Panorama internacional

Japão está criando tensões artificiais sobre Ilhas Curilas, diz Rússia

Maria Zakharova, representante oficial do Ministério das Relações Exteriores da Rússia, criticou a postura do Japão sobre a pertença territorial do arquipélago no Extremo Oriente russo e apontou influência dos EUA.
Sputnik
O Japão está criando tensões artificialmente no que toca à soberania das Ilhas Curilas, afirmou Maria Zakharova, representante oficial do Ministério das Relações Exteriores da Rússia.
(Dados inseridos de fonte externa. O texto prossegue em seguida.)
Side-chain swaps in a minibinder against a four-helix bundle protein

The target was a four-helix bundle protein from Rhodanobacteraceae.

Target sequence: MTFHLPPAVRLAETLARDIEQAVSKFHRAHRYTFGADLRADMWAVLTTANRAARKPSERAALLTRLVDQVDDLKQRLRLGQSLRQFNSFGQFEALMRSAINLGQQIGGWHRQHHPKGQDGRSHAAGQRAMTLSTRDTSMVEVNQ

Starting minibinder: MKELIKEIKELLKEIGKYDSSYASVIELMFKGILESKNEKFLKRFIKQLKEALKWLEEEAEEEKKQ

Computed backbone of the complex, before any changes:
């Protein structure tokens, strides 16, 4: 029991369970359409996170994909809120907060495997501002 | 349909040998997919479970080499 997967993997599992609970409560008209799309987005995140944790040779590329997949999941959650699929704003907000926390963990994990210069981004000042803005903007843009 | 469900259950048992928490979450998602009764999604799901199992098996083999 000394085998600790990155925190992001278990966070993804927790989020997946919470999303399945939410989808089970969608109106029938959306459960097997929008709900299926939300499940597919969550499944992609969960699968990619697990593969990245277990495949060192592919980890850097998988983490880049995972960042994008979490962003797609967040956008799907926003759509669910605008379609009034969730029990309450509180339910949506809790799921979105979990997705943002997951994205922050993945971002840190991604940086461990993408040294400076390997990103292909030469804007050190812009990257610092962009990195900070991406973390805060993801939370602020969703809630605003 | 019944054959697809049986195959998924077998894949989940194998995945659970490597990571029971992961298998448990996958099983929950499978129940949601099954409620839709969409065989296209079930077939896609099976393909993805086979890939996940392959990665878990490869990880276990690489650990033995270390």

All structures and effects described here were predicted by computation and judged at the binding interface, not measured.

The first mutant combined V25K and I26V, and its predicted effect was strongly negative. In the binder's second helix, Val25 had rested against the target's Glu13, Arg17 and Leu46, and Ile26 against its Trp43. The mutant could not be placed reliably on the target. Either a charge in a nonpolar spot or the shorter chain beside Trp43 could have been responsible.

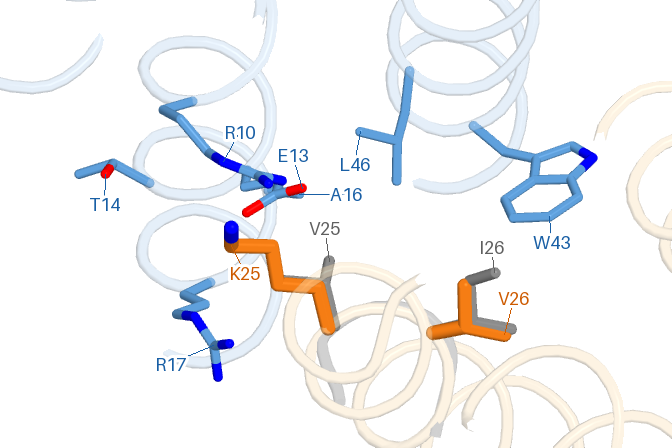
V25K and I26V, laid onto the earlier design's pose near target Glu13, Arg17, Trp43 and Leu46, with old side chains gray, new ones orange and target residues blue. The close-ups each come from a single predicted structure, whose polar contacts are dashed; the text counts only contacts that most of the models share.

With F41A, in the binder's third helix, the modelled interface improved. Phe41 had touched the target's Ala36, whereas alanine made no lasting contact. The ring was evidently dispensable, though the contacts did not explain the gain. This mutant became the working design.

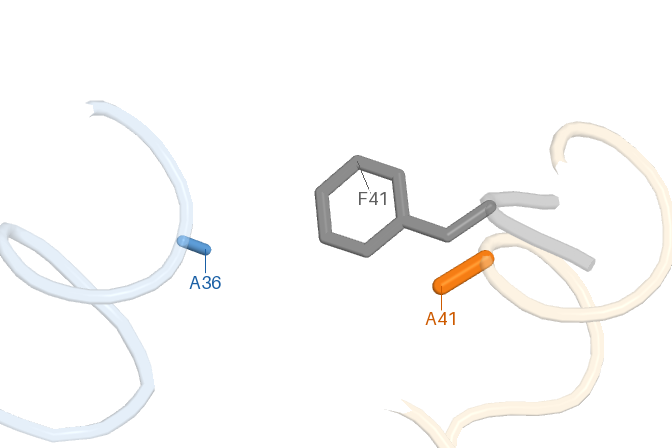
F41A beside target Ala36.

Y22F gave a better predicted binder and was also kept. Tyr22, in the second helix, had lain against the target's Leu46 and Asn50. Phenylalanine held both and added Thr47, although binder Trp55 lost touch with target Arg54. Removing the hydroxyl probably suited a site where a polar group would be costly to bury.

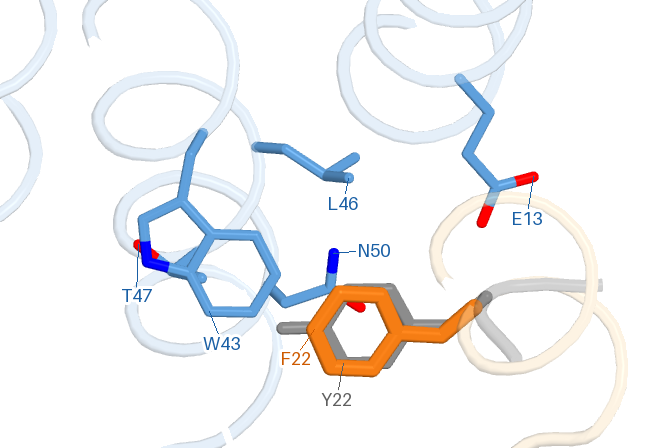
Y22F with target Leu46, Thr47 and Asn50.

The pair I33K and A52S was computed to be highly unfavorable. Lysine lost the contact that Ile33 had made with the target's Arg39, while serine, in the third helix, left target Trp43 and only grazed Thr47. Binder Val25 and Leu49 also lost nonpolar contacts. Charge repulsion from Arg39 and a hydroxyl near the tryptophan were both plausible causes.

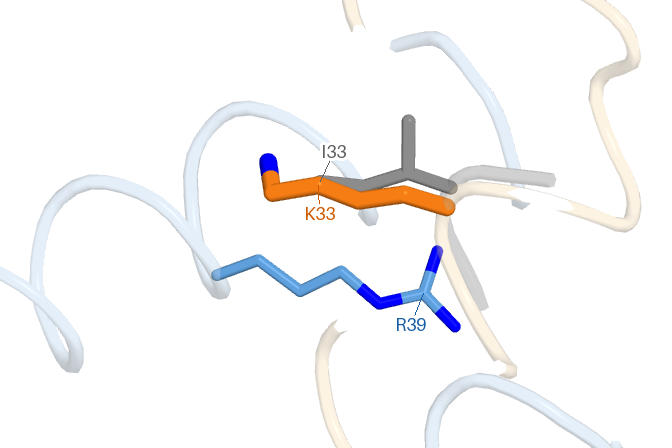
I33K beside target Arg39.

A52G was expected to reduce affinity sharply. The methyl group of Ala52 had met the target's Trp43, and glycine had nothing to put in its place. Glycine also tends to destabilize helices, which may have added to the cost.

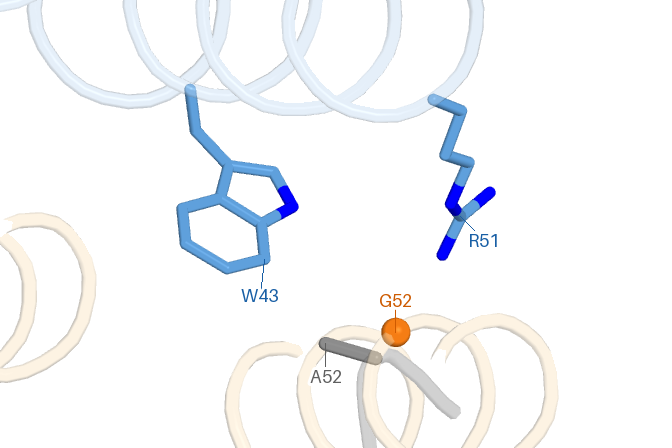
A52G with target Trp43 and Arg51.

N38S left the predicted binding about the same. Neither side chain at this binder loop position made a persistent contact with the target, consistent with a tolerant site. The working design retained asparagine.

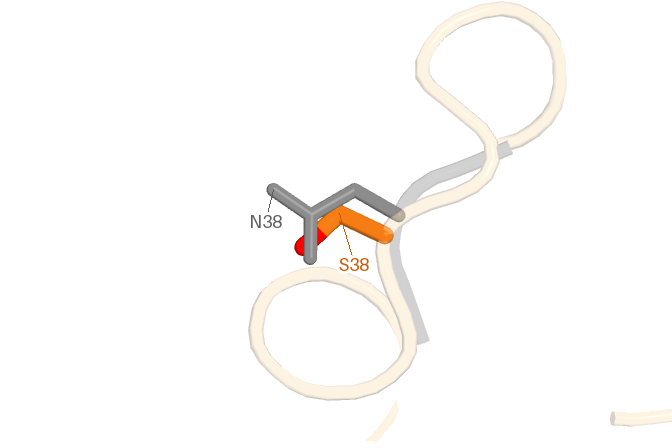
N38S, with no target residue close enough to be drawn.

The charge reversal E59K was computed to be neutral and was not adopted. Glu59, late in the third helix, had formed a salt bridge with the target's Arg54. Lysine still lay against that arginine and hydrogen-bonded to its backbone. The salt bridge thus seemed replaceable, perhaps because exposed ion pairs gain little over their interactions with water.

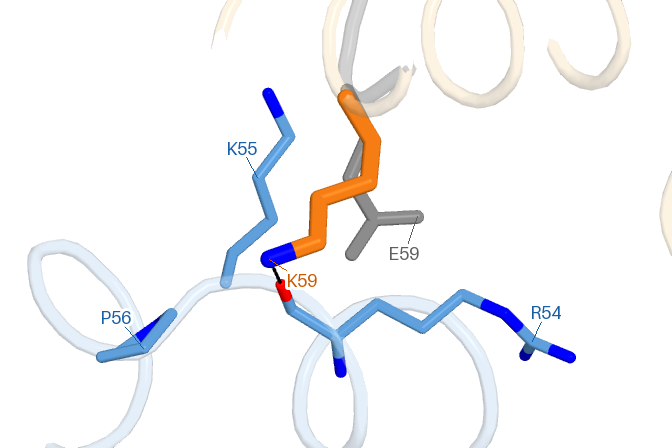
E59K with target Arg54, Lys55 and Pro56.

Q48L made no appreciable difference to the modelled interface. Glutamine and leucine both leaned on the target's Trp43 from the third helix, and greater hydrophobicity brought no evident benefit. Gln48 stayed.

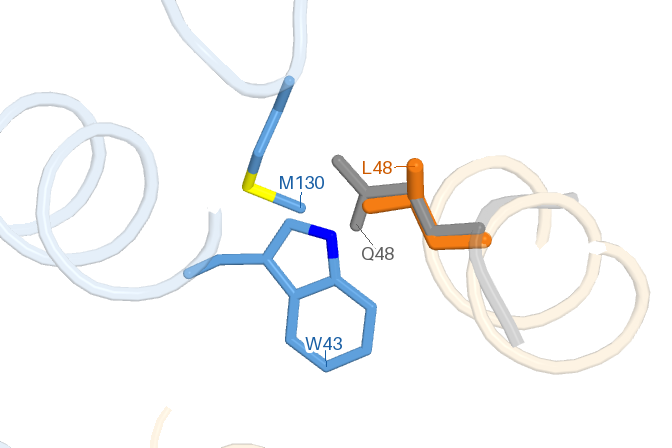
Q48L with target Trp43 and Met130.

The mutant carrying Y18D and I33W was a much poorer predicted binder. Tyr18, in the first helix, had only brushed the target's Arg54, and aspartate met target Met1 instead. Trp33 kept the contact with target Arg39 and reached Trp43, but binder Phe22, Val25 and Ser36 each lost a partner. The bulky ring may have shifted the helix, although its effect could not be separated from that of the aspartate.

"Vejam todas as nossas declarações sobre a intensificação da histeria [e] tensão em torno da questão territorial. Segundo me parece, a liderança japonesa, durante todo o tempo que podia ter sido dedicado à construção de relações normais e plenas, econômicas, financeiras e culturais com nosso país, gasta toda a sua energia e paixão com a fixação neste tema. De todas as vezes nos referimos à natureza artificial deste problema e sua intensificação", disse Zakharova em vídeo de domingo (6) no canal Solovyov Live no YouTube.
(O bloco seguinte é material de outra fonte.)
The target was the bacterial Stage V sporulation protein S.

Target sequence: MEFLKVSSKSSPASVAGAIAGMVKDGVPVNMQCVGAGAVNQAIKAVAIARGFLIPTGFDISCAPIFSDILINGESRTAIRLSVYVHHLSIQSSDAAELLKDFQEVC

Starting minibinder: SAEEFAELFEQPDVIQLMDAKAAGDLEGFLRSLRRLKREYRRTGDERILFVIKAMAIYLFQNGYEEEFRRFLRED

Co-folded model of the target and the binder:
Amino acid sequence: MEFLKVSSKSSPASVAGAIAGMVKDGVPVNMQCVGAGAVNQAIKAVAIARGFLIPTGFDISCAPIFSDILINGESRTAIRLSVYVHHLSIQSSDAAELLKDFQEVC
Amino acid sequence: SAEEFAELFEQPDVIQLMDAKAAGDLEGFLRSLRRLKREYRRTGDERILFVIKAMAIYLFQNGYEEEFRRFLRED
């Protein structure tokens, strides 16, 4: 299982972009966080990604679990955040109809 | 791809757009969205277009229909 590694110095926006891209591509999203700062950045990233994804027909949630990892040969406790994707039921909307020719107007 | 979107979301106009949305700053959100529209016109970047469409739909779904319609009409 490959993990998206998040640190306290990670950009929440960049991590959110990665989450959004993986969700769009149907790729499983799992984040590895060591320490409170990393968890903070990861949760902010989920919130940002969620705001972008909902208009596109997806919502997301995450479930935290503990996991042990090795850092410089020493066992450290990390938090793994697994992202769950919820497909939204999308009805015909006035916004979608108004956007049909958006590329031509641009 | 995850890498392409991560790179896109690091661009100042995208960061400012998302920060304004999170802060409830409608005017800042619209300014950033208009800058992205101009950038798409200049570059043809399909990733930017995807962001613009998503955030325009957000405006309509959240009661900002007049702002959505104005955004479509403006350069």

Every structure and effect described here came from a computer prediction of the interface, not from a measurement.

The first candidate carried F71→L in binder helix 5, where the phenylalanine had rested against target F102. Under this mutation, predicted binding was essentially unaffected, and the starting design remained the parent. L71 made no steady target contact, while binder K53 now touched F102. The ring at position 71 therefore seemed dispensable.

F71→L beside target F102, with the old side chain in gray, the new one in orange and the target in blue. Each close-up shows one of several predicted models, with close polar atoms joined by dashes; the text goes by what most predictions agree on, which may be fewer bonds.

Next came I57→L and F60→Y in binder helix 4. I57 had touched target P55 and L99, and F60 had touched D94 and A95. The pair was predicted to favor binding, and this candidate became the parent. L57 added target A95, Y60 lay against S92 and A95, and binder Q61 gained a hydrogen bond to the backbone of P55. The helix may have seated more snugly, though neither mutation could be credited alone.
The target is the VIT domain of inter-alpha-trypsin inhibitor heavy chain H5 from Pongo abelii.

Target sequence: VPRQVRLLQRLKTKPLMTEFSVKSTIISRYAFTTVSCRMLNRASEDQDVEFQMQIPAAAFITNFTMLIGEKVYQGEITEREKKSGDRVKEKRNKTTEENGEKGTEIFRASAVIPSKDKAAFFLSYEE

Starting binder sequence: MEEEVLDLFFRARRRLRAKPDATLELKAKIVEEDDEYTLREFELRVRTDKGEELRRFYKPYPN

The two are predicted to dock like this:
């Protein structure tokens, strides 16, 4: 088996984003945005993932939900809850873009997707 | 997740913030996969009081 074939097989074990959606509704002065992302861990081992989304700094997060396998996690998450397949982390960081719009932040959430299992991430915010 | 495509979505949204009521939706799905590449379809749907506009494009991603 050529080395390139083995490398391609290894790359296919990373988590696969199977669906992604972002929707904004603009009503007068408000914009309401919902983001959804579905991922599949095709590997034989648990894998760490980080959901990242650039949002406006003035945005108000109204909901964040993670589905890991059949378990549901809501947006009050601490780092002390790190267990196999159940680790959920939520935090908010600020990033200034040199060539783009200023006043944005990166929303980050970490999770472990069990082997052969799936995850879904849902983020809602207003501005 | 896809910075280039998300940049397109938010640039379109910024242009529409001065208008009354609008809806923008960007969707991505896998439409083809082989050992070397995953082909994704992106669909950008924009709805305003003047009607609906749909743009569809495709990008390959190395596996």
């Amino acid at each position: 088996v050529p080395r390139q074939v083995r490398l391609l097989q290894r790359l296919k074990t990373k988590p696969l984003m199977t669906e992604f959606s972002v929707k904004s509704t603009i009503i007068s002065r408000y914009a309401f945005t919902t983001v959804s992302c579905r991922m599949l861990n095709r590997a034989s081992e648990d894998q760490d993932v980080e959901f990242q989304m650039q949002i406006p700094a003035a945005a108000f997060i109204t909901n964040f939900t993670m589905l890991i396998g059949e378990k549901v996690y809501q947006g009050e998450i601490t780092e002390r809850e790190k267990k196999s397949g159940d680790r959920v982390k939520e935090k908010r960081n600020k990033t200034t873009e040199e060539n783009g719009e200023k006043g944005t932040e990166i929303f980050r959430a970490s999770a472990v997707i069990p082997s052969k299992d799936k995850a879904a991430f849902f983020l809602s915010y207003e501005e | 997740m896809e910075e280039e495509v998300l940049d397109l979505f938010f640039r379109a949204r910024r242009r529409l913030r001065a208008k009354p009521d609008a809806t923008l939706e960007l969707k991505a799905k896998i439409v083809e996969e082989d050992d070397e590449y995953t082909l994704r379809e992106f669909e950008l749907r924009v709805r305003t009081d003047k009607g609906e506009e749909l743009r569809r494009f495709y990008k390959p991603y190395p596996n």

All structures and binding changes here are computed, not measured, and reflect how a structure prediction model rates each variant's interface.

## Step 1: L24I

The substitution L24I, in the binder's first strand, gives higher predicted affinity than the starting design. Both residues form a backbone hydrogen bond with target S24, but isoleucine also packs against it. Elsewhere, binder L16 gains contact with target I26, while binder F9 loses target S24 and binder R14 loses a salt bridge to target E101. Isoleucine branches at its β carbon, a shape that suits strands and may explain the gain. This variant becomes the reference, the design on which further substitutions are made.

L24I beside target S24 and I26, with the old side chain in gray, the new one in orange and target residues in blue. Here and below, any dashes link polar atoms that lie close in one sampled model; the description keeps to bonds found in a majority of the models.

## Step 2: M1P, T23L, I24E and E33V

"E essa artificialidade não surge simplesmente do nada, ela é alimentada. Por quem? Por uma certa parte do sistema político do Japão. Quem está atrás dela? Bem, agora o embaixador dos EUA [Rahm Emanuel] assumiu plenamente e o declarou. Será que tínhamos dúvidas disso? Nunca tivemos quaisquer dúvidas", comentou ela sobre as afirmações do representante norte-americano, que declarou que os EUA e o Japão têm a mesma posição sobre a pertença territorial das Ilhas Curilas do sul.
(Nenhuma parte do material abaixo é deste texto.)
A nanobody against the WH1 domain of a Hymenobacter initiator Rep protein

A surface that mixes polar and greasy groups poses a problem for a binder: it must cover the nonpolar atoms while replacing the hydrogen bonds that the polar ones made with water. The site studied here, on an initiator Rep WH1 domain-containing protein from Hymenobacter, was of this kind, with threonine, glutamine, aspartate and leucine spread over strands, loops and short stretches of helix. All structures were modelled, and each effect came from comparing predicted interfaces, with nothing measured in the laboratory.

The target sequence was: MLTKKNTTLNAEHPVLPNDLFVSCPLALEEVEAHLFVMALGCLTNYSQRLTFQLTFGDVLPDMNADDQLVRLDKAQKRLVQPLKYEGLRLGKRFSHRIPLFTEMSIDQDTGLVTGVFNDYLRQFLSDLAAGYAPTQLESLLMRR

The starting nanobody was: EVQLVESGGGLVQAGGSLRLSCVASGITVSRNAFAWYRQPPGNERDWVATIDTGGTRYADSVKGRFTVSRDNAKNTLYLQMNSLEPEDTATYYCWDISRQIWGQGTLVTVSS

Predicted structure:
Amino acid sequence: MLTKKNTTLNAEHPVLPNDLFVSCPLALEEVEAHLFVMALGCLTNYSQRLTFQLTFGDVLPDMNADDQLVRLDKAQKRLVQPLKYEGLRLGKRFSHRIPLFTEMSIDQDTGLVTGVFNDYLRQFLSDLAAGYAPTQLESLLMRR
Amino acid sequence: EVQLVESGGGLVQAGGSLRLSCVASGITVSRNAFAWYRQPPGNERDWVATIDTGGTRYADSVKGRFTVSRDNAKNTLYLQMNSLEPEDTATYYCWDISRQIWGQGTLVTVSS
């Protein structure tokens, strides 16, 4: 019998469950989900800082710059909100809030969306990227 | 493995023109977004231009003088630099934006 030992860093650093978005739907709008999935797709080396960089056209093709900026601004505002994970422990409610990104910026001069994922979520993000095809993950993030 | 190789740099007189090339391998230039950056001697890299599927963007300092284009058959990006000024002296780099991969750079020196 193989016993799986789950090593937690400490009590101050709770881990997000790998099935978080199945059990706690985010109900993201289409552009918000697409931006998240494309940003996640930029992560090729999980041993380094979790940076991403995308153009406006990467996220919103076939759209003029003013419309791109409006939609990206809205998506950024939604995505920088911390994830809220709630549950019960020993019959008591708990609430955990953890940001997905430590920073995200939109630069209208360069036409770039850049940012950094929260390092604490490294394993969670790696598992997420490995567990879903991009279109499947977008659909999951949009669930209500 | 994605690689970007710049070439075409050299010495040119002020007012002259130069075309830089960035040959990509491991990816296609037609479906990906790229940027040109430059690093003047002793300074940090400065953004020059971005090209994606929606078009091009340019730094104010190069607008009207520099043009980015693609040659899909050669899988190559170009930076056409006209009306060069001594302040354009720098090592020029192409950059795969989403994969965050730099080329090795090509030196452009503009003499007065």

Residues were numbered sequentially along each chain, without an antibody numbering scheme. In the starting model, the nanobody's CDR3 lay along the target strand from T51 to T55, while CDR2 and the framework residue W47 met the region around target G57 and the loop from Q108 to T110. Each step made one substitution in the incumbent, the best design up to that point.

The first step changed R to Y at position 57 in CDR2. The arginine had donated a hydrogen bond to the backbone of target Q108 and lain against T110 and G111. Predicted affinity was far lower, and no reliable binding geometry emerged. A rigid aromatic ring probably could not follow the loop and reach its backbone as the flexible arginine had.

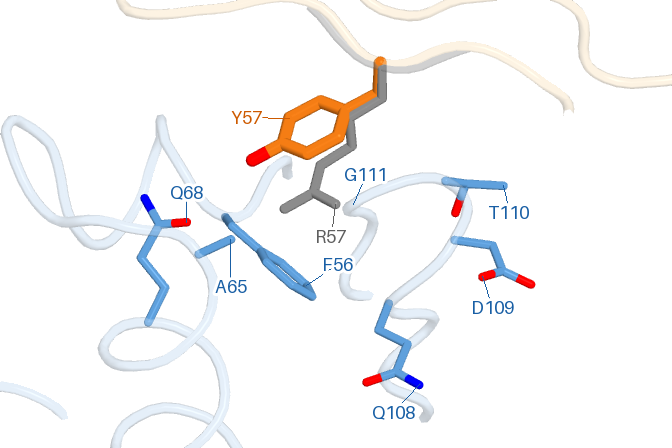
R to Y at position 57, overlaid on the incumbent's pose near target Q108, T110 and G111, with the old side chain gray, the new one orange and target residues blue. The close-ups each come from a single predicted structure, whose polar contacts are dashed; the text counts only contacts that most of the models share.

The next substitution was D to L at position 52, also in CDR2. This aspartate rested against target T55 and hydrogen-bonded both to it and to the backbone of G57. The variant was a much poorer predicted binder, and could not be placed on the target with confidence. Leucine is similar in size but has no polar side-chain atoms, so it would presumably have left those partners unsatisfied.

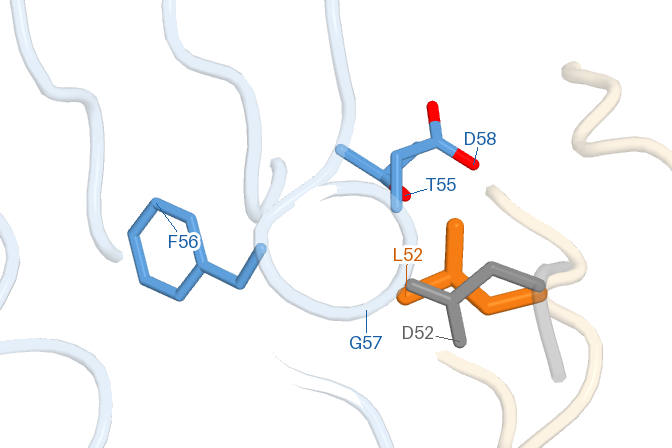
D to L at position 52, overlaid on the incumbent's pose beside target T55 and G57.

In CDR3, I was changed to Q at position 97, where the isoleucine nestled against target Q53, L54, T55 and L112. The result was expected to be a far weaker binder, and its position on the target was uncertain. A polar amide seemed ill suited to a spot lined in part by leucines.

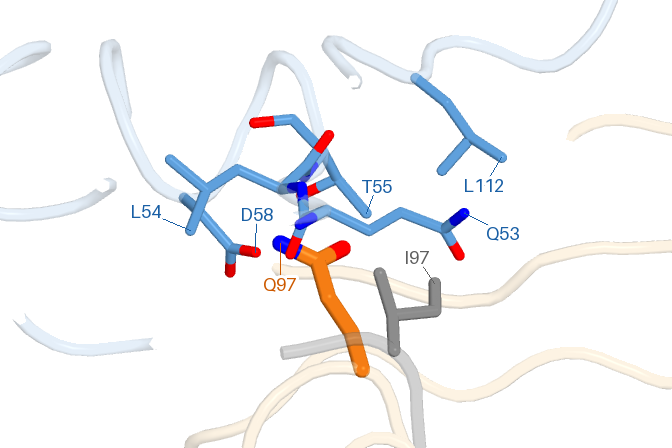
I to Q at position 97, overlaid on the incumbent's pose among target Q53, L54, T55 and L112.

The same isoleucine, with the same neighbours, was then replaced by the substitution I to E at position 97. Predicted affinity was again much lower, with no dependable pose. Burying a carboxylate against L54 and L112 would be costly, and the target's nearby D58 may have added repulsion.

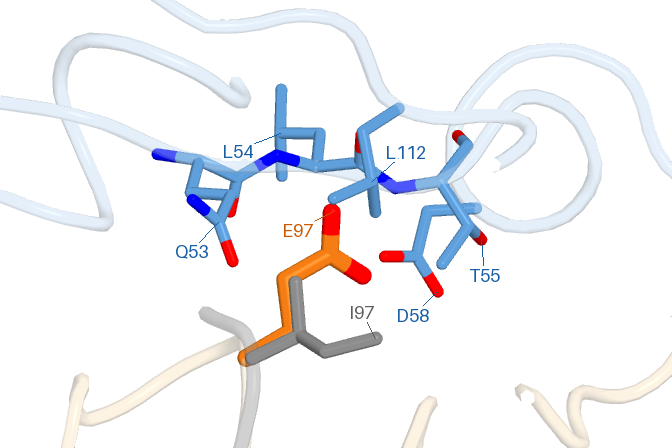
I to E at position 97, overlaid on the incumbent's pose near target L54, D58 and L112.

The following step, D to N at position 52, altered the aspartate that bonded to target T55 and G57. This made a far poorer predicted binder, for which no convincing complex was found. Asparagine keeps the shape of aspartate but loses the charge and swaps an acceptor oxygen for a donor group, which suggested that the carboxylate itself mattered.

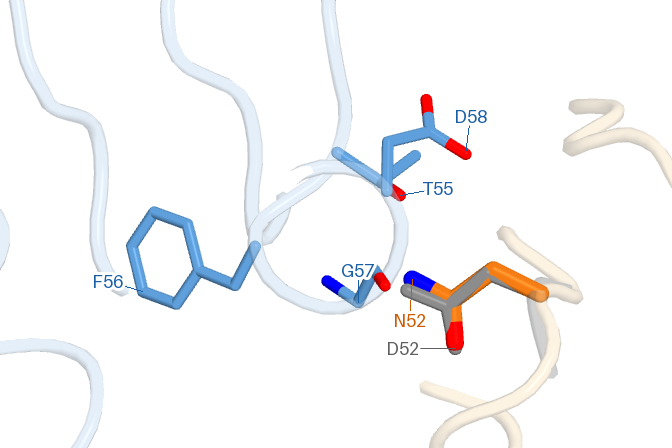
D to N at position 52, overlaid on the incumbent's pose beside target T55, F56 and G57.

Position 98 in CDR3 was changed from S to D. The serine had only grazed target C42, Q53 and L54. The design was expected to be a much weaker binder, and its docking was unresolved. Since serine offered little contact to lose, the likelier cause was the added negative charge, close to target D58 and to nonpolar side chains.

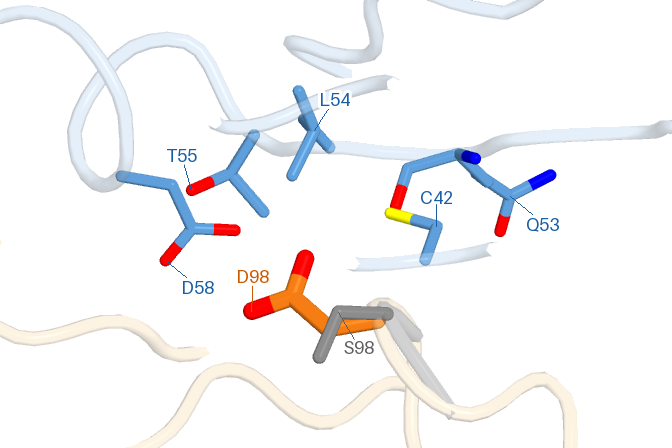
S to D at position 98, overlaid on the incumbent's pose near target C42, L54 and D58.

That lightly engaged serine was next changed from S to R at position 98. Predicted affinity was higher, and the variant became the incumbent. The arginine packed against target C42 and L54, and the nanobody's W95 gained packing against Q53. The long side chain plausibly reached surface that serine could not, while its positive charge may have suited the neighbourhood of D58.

A representante da chancelaria russa sublinhou que os EUA se beneficiam de "manter esta questão em pé, porque ela impede o lado japonês de começar a implementar uma cooperação abrangente, mutuamente benéfica e promissora com nosso país".
O dia dos "territórios do norte" é comemorado no Japão todos os anos em 7 de fevereiro, no aniversário do Tratado de Shimoda de 1855, que previa a soberania do Japão sobre as ilhas Kunashir, Habomai, Shikotan e Iturup no sul do arquipélago, com as restantes passando a ser administradas pela Rússia.
Em 1956, a URSS e o Japão assinaram uma Declaração Conjunta em que Moscou concordou ponderar a entrega das ilhas Habomai e Shikotan, sendo que as restantes não foram abordadas. A URSS planejava que esta fosse a última palavra no conflito territorial, enquanto o Japão considerava o documento apenas parte da solução da questão.
No entanto, negociações posteriores não conseguiram avançar na resolução do problema, não havendo até hoje um acordo de paz assinado entre Moscou e Tóquio. Há suspeitas de que os EUA ameaçaram com o não retorno de Okinawa ao Japão (o que acabou por acontecer em 1972) se Tóquio não exigisse as Ilhas Curilas do sul. Moscou defende que o arquipélago passou a ser território da URSS após a Segunda Guerra Mundial, passando em seguida à Federação da Rússia.